#### INPUT
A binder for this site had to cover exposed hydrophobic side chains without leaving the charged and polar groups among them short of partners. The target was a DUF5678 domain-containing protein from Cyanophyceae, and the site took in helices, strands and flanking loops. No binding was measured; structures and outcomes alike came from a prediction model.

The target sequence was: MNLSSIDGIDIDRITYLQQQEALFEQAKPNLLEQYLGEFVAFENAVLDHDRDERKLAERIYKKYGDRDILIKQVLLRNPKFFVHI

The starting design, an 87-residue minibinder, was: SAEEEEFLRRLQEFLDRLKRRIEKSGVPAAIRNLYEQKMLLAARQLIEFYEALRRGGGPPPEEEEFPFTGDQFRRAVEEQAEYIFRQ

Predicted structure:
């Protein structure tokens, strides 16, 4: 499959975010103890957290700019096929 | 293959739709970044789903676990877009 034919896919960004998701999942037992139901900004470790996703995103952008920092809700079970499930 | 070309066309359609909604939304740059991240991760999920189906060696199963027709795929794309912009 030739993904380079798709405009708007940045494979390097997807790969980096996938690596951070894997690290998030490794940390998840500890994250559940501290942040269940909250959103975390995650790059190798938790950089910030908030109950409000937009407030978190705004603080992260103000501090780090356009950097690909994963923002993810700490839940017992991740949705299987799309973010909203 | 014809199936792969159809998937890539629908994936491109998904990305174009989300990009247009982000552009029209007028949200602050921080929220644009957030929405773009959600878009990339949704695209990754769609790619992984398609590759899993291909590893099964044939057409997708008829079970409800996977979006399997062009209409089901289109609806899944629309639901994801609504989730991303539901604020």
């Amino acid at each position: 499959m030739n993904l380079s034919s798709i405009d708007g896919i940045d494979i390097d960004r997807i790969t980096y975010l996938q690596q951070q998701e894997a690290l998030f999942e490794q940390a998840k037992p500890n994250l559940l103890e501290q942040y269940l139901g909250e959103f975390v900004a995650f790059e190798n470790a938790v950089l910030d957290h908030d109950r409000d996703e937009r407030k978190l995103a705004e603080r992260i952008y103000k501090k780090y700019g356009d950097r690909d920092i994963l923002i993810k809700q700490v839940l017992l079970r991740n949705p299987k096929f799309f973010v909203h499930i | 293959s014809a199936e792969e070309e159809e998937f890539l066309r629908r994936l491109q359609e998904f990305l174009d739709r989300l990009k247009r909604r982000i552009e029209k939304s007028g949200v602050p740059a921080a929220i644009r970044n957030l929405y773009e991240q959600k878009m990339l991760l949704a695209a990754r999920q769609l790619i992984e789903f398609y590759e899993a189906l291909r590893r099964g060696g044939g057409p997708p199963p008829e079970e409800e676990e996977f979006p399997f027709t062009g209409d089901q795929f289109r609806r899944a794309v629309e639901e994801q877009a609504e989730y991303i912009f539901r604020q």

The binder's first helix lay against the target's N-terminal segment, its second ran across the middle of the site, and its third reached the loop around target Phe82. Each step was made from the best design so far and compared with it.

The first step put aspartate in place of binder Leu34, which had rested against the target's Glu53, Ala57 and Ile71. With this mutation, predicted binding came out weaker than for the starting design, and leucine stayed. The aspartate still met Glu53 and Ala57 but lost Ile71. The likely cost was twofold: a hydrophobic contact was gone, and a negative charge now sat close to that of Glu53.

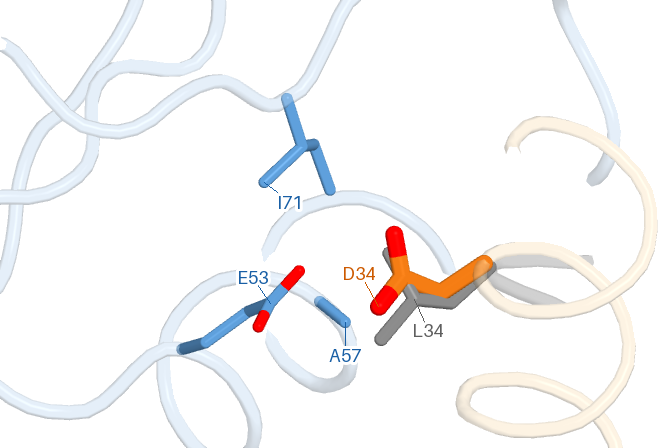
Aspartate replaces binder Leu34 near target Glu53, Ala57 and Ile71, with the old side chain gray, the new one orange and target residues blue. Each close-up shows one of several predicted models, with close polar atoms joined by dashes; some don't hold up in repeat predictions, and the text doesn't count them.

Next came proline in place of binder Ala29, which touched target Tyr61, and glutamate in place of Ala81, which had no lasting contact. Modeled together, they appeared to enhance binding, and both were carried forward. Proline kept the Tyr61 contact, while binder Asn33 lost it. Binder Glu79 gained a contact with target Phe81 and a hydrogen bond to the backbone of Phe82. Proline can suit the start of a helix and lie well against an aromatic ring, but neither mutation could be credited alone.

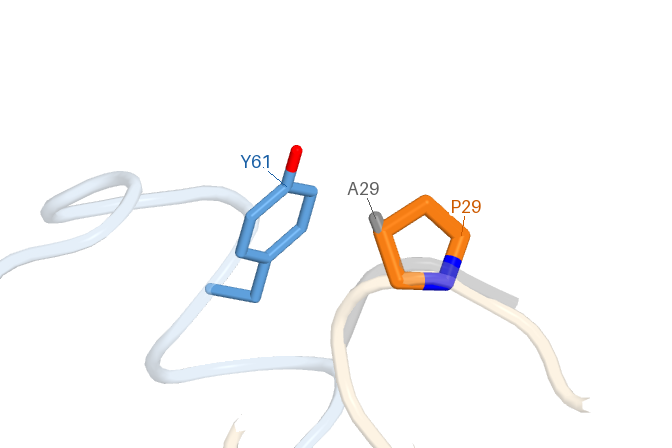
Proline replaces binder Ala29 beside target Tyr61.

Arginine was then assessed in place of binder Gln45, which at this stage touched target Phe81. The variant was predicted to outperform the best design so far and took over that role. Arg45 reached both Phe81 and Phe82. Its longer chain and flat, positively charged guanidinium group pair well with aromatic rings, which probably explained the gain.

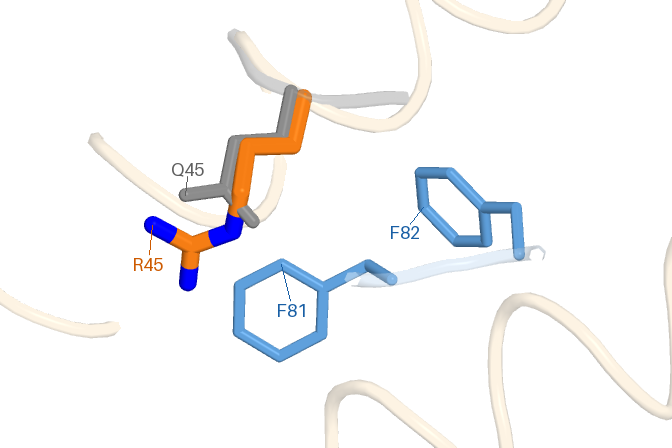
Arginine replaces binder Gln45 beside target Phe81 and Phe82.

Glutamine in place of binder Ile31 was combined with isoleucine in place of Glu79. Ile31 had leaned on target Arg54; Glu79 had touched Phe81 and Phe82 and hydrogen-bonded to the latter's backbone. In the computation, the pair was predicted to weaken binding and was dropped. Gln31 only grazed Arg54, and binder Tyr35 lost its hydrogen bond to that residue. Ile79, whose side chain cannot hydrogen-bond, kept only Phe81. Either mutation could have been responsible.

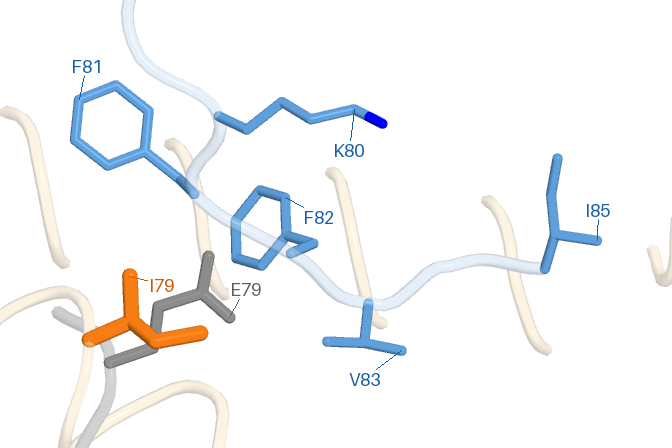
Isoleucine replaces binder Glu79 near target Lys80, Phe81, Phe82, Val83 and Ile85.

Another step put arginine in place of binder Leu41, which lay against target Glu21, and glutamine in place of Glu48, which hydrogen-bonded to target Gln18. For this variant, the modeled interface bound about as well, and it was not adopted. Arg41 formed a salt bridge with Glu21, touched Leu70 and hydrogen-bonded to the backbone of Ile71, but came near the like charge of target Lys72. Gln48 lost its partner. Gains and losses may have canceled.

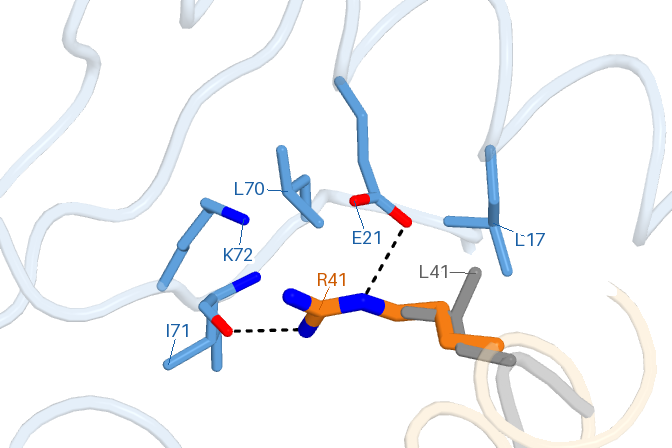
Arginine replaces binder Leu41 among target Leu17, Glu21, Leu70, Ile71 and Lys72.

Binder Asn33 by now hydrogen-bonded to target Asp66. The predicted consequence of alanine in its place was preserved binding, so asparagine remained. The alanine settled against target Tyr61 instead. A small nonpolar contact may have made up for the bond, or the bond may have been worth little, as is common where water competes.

#### WORK INSTRUCTION
Look through the lines above and collect those with the word "step".

#### PROBLEM SOLUTION
The binder's first helix lay against the target's N-terminal segment, its second ran across the middle of the site, and its third reached the loop around target Phe82. Each step was made from the best design so far and compared with it.
The first step put aspartate in place of binder Leu34, which had rested against the target's Glu53, Ala57 and Ile71. With this mutation, predicted binding came out weaker than for the starting design, and leucine stayed. The aspartate still met Glu53 and Ala57 but lost Ile71. The likely cost was twofold: a hydrophobic contact was gone, and a negative charge now sat close to that of Glu53.
Another step put arginine in place of binder Leu41, which lay against target Glu21, and glutamine in place of Glu48, which hydrogen-bonded to target Gln18. For this variant, the modeled interface bound about as well, and it was not adopted. Arg41 formed a salt bridge with Glu21, touched Leu70 and hydrogen-bonded to the backbone of Ile71, but came near the like charge of target Lys72. Gln48 lost its partner. Gains and losses may have canceled.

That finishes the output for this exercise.